→ ABOUT THIS EXERCISE
Keep every character as it is and output all of the records.

|---|

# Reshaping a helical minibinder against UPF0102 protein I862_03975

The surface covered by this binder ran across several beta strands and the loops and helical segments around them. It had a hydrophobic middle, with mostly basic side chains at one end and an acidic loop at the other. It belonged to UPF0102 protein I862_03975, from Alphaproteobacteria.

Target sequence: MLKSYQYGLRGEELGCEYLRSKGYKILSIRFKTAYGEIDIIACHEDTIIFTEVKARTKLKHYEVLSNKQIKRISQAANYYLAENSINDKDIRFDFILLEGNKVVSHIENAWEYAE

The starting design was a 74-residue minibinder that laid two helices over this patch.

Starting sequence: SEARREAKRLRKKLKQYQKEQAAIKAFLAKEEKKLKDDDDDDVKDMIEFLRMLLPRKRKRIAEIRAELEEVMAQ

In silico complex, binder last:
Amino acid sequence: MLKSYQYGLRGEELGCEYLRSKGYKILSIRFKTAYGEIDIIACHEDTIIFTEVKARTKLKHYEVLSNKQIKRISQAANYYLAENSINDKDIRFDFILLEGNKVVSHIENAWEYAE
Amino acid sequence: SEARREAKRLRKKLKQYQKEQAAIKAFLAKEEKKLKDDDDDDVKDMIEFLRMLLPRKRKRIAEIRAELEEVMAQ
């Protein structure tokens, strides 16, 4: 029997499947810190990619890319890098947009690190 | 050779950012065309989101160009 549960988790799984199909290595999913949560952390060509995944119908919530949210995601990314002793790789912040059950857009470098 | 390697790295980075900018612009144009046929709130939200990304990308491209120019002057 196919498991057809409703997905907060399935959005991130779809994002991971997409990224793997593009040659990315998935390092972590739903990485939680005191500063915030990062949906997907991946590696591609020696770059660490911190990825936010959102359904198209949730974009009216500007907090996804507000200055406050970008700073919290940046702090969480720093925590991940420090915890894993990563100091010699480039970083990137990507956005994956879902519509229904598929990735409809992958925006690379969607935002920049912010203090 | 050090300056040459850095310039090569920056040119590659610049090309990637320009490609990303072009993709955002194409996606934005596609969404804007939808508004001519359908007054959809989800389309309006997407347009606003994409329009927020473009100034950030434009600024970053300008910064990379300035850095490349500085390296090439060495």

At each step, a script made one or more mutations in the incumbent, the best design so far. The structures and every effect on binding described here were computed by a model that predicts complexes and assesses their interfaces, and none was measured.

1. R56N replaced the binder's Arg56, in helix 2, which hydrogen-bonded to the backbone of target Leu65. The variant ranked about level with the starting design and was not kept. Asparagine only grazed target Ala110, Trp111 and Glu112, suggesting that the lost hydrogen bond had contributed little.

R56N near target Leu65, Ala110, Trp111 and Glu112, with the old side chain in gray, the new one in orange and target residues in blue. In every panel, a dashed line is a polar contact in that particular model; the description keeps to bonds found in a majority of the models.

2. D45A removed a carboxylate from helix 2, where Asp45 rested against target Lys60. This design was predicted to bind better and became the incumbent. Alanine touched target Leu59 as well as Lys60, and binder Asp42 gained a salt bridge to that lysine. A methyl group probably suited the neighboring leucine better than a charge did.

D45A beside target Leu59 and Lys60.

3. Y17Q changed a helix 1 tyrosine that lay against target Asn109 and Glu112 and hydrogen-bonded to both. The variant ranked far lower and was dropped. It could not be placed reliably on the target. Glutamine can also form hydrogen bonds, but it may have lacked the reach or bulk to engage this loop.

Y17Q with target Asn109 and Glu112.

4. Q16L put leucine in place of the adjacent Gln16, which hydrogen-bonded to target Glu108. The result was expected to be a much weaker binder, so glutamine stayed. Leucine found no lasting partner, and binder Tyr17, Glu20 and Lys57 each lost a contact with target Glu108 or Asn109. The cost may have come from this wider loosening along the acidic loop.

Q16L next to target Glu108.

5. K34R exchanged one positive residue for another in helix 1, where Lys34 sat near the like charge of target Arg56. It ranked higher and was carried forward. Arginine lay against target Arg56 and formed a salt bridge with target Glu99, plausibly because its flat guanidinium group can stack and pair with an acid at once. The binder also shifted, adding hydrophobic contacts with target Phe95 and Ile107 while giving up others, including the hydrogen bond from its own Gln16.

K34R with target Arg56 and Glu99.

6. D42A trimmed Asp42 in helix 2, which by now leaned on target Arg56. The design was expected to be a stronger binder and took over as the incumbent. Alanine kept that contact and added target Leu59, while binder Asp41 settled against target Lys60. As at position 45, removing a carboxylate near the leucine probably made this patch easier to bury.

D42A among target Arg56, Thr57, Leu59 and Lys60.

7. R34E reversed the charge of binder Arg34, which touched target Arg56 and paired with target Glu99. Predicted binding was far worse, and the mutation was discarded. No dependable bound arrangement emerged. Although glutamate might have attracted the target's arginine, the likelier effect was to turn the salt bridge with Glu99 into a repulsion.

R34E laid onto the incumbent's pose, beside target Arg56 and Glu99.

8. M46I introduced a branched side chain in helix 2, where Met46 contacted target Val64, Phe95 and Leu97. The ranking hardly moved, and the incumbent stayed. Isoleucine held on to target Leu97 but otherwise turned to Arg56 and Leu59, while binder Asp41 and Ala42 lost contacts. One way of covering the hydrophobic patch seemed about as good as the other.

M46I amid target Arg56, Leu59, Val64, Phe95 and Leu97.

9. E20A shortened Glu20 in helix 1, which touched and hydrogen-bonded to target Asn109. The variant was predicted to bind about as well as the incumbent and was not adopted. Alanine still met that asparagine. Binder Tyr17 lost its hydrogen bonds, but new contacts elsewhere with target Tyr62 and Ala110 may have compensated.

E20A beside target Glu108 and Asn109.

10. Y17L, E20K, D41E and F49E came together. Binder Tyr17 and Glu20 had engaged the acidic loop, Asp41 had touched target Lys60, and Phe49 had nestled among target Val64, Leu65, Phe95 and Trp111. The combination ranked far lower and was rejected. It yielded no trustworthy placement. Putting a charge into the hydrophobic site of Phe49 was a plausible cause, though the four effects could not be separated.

|---|

→ WORKED SOLUTION
# Reshaping a helical minibinder against UPF0102 protein I862_03975

The surface covered by this binder ran across several beta strands and the loops and helical segments around them. It had a hydrophobic middle, with mostly basic side chains at one end and an acidic loop at the other. It belonged to UPF0102 protein I862_03975, from Alphaproteobacteria.

Target sequence: MLKSYQYGLRGEELGCEYLRSKGYKILSIRFKTAYGEIDIIACHEDTIIFTEVKARTKLKHYEVLSNKQIKRISQAANYYLAENSINDKDIRFDFILLEGNKVVSHIENAWEYAE

The starting design was a 74-residue minibinder that laid two helices over this patch.

Starting sequence: SEARREAKRLRKKLKQYQKEQAAIKAFLAKEEKKLKDDDDDDVKDMIEFLRMLLPRKRKRIAEIRAELEEVMAQ

In silico complex, binder last:
Amino acid sequence: MLKSYQYGLRGEELGCEYLRSKGYKILSIRFKTAYGEIDIIACHEDTIIFTEVKARTKLKHYEVLSNKQIKRISQAANYYLAENSINDKDIRFDFILLEGNKVVSHIENAWEYAE
Amino acid sequence: SEARREAKRLRKKLKQYQKEQAAIKAFLAKEEKKLKDDDDDDVKDMIEFLRMLLPRKRKRIAEIRAELEEVMAQ
């Protein structure tokens, strides 16, 4: 029997499947810190990619890319890098947009690190 | 050779950012065309989101160009 549960988790799984199909290595999913949560952390060509995944119908919530949210995601990314002793790789912040059950857009470098 | 390697790295980075900018612009144009046929709130939200990304990308491209120019002057 196919498991057809409703997905907060399935959005991130779809994002991971997409990224793997593009040659990315998935390092972590739903990485939680005191500063915030990062949906997907991946590696591609020696770059660490911190990825936010959102359904198209949730974009009216500007907090996804507000200055406050970008700073919290940046702090969480720093925590991940420090915890894993990563100091010699480039970083990137990507956005994956879902519509229904598929990735409809992958925006690379969607935002920049912010203090 | 050090300056040459850095310039090569920056040119590659610049090309990637320009490609990303072009993709955002194409996606934005596609969404804007939808508004001519359908007054959809989800389309309006997407347009606003994409329009927020473009100034950030434009600024970053300008910064990379300035850095490349500085390296090439060495």

At each step, a script made one or more mutations in the incumbent, the best design so far. The structures and every effect on binding described here were computed by a model that predicts complexes and assesses their interfaces, and none was measured.

1. R56N replaced the binder's Arg56, in helix 2, which hydrogen-bonded to the backbone of target Leu65. The variant ranked about level with the starting design and was not kept. Asparagine only grazed target Ala110, Trp111 and Glu112, suggesting that the lost hydrogen bond had contributed little.

R56N near target Leu65, Ala110, Trp111 and Glu112, with the old side chain in gray, the new one in orange and target residues in blue. In every panel, a dashed line is a polar contact in that particular model; the description keeps to bonds found in a majority of the models.

2. D45A removed a carboxylate from helix 2, where Asp45 rested against target Lys60. This design was predicted to bind better and became the incumbent. Alanine touched target Leu59 as well as Lys60, and binder Asp42 gained a salt bridge to that lysine. A methyl group probably suited the neighboring leucine better than a charge did.

D45A beside target Leu59 and Lys60.

3. Y17Q changed a helix 1 tyrosine that lay against target Asn109 and Glu112 and hydrogen-bonded to both. The variant ranked far lower and was dropped. It could not be placed reliably on the target. Glutamine can also form hydrogen bonds, but it may have lacked the reach or bulk to engage this loop.

Y17Q with target Asn109 and Glu112.

4. Q16L put leucine in place of the adjacent Gln16, which hydrogen-bonded to target Glu108. The result was expected to be a much weaker binder, so glutamine stayed. Leucine found no lasting partner, and binder Tyr17, Glu20 and Lys57 each lost a contact with target Glu108 or Asn109. The cost may have come from this wider loosening along the acidic loop.

Q16L next to target Glu108.

5. K34R exchanged one positive residue for another in helix 1, where Lys34 sat near the like charge of target Arg56. It ranked higher and was carried forward. Arginine lay against target Arg56 and formed a salt bridge with target Glu99, plausibly because its flat guanidinium group can stack and pair with an acid at once. The binder also shifted, adding hydrophobic contacts with target Phe95 and Ile107 while giving up others, including the hydrogen bond from its own Gln16.

K34R with target Arg56 and Glu99.

6. D42A trimmed Asp42 in helix 2, which by now leaned on target Arg56. The design was expected to be a stronger binder and took over as the incumbent. Alanine kept that contact and added target Leu59, while binder Asp41 settled against target Lys60. As at position 45, removing a carboxylate near the leucine probably made this patch easier to bury.

D42A among target Arg56, Thr57, Leu59 and Lys60.

7. R34E reversed the charge of binder Arg34, which touched target Arg56 and paired with target Glu99. Predicted binding was far worse, and the mutation was discarded. No dependable bound arrangement emerged. Although glutamate might have attracted the target's arginine, the likelier effect was to turn the salt bridge with Glu99 into a repulsion.

R34E laid onto the incumbent's pose, beside target Arg56 and Glu99.

8. M46I introduced a branched side chain in helix 2, where Met46 contacted target Val64, Phe95 and Leu97. The ranking hardly moved, and the incumbent stayed. Isoleucine held on to target Leu97 but otherwise turned to Arg56 and Leu59, while binder Asp41 and Ala42 lost contacts. One way of covering the hydrophobic patch seemed about as good as the other.

M46I amid target Arg56, Leu59, Val64, Phe95 and Leu97.

9. E20A shortened Glu20 in helix 1, which touched and hydrogen-bonded to target Asn109. The variant was predicted to bind about as well as the incumbent and was not adopted. Alanine still met that asparagine. Binder Tyr17 lost its hydrogen bonds, but new contacts elsewhere with target Tyr62 and Ala110 may have compensated.

E20A beside target Glu108 and Asn109.

10. Y17L, E20K, D41E and F49E came together. Binder Tyr17 and Glu20 had engaged the acidic loop, Asp41 had touched target Lys60, and Phe49 had nestled among target Val64, Leu65, Phe95 and Trp111. The combination ranked far lower and was rejected. It yielded no trustworthy placement. Putting a charge into the hydrophobic site of Phe49 was a plausible cause, though the four effects could not be separated.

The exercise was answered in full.